We were seated outside with a view of the harbour beyond the Marco Polo Hotel’s parking lot, the same view shared by next-door neighbour Spasso. The weather was turning, and we were hungry for soup. The claypot soup of the day sounded like a treat, but when our waiter returned ten minutes later he told us it was a no-go; the soup had been sold out by 7.15pm. I guess we should’ve arrived at 6pm. The waiter also came back empty-handed with our second request of double-boiled soup. We decided we better hurry up and order something they did have before there was nothing left in the kitchen.
First to arrive was a bowl of pea shoot stir-fried in garlic ($85), and lots of it. This was not a main, or a starter, but rather a side dish; it was sweet, heavily salted and not particularly satisfying. We also ordered two bowls of rice; only one arrived, and the waiter blamed us for not putting in the right order. When we asked for more tea, the waiter looked deep and long into our teapot before deciding it was truly empty, then returned the refilled pot to the farthest end of the table where neither of us could reach. If you’re so passive-aggressive, you really shouldn’t be working as in the customer service industry.

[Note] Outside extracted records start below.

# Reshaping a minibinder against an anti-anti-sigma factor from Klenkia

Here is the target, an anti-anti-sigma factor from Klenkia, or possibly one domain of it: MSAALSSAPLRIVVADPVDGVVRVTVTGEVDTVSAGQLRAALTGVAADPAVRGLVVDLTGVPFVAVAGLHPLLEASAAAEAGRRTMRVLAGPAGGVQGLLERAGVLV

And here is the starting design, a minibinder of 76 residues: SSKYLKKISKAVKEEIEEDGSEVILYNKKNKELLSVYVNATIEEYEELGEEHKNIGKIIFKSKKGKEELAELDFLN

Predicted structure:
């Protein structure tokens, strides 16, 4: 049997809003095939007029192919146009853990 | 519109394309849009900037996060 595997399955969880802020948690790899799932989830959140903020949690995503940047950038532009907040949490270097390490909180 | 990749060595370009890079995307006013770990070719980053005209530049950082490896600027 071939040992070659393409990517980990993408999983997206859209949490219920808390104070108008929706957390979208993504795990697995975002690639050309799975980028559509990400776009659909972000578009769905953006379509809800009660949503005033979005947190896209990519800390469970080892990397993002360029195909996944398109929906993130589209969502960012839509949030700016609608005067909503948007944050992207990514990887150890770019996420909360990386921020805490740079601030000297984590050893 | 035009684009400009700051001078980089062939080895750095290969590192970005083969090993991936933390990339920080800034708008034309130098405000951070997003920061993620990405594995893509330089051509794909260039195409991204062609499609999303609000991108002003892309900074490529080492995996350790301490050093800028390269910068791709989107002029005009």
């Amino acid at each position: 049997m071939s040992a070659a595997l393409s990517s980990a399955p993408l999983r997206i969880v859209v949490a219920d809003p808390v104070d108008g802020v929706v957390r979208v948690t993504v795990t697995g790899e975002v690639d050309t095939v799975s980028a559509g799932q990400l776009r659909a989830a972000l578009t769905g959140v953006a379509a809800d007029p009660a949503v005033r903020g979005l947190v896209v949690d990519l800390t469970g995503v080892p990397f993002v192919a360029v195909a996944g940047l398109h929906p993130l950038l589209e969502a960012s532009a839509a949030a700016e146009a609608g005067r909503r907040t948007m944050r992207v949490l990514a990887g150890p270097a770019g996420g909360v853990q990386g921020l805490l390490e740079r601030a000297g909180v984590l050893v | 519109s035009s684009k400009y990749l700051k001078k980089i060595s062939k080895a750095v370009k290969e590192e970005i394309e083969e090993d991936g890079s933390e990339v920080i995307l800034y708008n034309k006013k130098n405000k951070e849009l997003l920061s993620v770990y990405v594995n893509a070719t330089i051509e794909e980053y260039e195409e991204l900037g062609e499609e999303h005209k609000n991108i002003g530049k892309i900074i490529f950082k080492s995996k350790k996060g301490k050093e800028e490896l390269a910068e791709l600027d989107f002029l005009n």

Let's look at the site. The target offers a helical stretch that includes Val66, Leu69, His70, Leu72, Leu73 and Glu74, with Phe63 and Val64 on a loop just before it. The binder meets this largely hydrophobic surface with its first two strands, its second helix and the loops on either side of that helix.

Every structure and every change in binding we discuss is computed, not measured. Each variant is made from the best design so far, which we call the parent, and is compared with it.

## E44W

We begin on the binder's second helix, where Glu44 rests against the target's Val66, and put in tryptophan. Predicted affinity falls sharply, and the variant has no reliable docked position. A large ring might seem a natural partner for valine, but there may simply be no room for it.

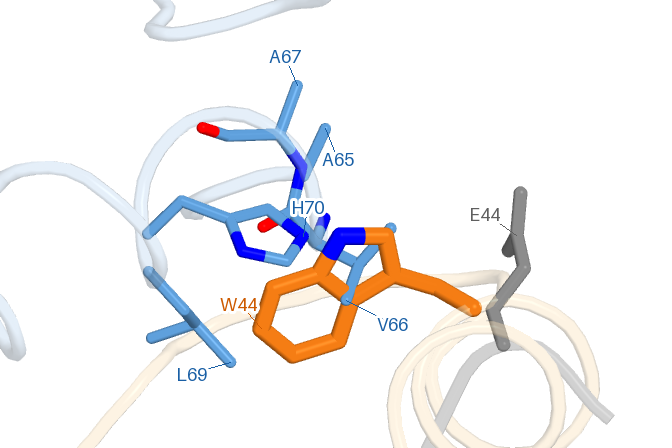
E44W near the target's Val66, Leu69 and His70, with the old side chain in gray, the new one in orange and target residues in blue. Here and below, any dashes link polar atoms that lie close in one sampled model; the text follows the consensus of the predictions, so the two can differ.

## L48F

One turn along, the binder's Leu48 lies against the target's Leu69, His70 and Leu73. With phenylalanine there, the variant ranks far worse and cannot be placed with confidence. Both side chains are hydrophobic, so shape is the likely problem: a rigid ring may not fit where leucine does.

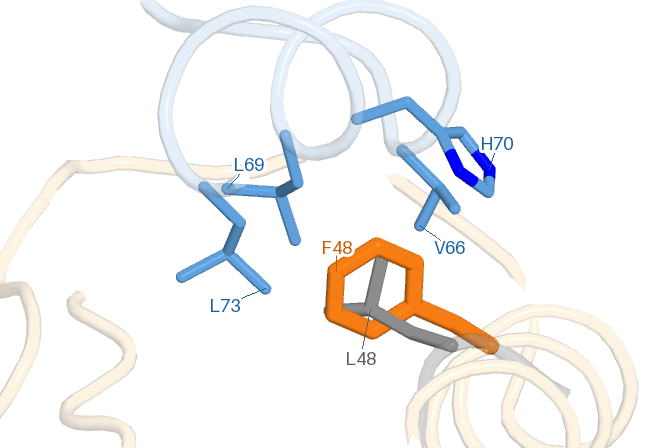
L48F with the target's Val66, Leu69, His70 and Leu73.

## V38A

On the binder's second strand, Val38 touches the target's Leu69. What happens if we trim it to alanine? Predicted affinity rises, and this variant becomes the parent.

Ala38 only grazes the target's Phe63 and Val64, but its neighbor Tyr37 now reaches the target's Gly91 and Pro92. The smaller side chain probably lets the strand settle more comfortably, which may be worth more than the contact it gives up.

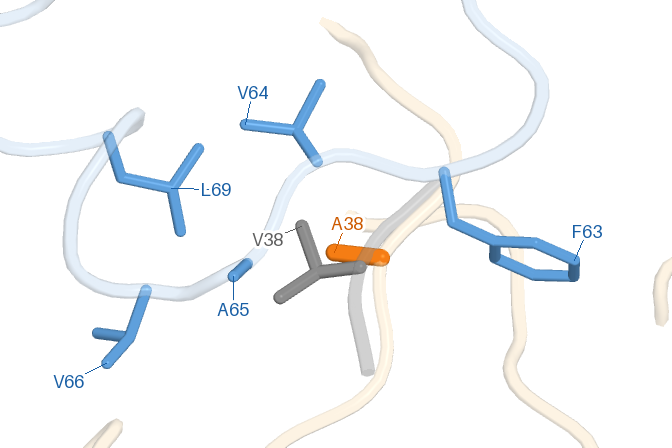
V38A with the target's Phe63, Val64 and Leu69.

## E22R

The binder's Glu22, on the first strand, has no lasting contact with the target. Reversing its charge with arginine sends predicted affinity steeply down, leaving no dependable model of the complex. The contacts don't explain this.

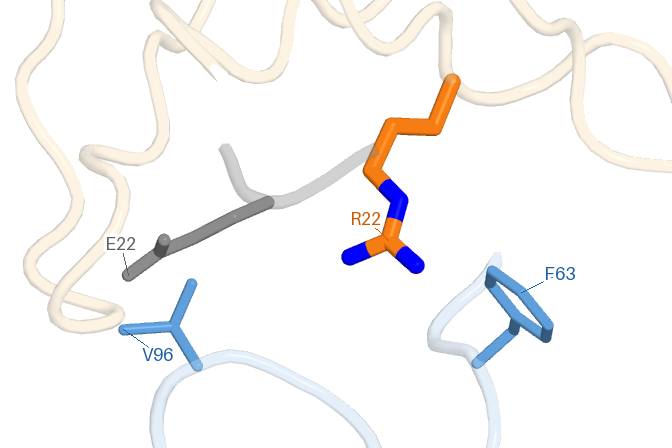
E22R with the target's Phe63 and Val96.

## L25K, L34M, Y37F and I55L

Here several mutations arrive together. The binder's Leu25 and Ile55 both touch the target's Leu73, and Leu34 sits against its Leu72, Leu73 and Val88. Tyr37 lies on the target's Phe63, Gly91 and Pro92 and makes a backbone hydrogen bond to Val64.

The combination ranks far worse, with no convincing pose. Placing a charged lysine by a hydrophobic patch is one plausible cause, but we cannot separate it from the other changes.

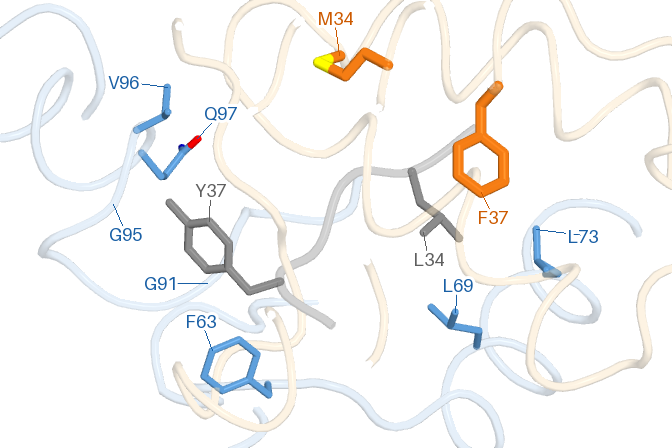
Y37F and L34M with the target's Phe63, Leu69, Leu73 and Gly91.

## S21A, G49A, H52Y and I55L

The dining room got more and more crowded as our meal went on, while the staff thinned out in converse proportion. Another half-hour went by before a plate of roast goose ($75) arrived. Mostly fat, with very little meat, it came marinated in the same soy-sweet sauce they use at every other Maxim outlet – and Chui Chow Garden do it better. We were thankful for the cod-fish steamer with crispy ginger and boy choy ($98) though, the meal’s only saving grace. The plump fish was a great match with the spicy deep-fried ginger strips.
Unfortunately, this was too little too late. If a restaurant can’t serve 220 people adequately, it shouldn’t open to 220. Perhaps a new line manager would help to make sure tables don’t wait 30 minutes between courses, and train the wait staff to not blame the customer for their mistakes – especially if they ask for the moon and you give them sun.
Shop 401, 4/F 5 Canton Rd, Ocean Terminal, Tsim Sha Tsui, 2992 0232. Meal for two: around $370.